*** Opening Records supplied ***

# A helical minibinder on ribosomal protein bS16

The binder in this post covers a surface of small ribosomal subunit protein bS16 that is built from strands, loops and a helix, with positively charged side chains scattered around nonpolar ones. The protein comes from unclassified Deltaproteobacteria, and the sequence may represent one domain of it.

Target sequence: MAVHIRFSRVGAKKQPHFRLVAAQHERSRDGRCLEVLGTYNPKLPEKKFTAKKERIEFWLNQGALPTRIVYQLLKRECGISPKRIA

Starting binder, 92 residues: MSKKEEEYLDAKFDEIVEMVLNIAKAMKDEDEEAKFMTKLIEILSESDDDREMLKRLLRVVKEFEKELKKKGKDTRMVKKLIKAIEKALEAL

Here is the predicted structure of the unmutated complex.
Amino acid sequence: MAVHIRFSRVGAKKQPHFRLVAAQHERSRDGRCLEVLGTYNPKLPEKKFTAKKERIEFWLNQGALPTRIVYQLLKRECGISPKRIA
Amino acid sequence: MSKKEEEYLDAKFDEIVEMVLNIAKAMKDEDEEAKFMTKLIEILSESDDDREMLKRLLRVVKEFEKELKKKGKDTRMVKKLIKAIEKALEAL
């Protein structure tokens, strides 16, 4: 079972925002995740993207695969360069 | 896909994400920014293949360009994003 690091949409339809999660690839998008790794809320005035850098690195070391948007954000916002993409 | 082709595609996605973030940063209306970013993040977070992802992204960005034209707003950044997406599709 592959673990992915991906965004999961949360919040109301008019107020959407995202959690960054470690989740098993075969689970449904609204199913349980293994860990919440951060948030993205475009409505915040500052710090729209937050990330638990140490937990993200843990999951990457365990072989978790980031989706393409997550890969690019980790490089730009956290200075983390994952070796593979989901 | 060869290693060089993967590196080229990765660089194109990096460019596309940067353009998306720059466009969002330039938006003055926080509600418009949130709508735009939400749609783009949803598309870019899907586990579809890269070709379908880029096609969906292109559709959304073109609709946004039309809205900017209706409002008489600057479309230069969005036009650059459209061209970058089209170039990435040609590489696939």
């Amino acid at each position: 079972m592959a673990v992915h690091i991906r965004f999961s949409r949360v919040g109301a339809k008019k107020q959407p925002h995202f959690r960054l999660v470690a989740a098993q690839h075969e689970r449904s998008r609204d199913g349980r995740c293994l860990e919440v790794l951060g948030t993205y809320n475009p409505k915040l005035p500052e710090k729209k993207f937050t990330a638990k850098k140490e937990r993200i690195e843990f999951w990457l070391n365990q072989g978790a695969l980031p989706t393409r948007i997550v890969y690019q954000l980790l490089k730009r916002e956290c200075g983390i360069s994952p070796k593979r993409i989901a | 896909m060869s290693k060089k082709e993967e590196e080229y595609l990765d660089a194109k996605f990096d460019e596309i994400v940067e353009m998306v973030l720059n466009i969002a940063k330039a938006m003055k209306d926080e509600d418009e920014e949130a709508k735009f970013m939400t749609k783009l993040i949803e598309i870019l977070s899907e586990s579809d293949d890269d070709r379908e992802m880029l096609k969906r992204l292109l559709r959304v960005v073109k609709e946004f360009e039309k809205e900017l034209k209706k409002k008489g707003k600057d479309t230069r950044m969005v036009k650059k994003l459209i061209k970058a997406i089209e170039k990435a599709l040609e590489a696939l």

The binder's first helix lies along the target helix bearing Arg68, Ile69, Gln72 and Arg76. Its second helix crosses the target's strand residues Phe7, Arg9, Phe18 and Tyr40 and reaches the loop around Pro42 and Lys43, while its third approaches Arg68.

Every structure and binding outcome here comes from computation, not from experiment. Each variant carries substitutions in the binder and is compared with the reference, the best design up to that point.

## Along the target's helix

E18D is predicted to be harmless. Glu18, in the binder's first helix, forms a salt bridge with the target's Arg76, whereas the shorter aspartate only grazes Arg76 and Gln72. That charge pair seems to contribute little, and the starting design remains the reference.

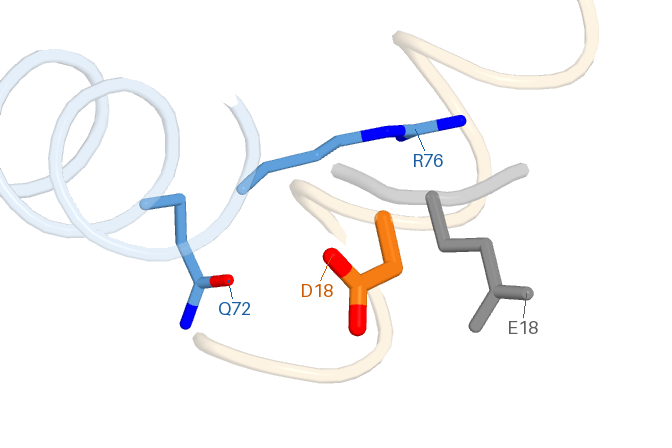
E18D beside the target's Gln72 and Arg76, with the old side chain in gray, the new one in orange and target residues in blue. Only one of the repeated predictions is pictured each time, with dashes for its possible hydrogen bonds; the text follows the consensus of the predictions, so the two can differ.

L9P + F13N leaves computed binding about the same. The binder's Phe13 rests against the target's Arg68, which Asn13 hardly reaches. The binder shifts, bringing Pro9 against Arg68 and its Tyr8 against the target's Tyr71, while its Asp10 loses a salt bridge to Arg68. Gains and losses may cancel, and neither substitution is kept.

*** Closing Records supplied ***

• Problem requirements
Return every line of the entries above that the string "residues" appears in.

• Reply to the exercise
Starting binder, 92 residues: MSKKEEEYLDAKFDEIVEMVLNIAKAMKDEDEEAKFMTKLIEILSESDDDREMLKRLLRVVKEFEKELKKKGKDTRMVKKLIKAIEKALEAL
The binder's first helix lies along the target helix bearing Arg68, Ile69, Gln72 and Arg76. Its second helix crosses the target's strand residues Phe7, Arg9, Phe18 and Tyr40 and reaches the loop around Pro42 and Lys43, while its third approaches Arg68.
E18D beside the target's Gln72 and Arg76, with the old side chain in gray, the new one in orange and target residues in blue. Only one of the repeated predictions is pictured each time, with dashes for its possible hydrogen bonds; the text follows the consensus of the predictions, so the two can differ.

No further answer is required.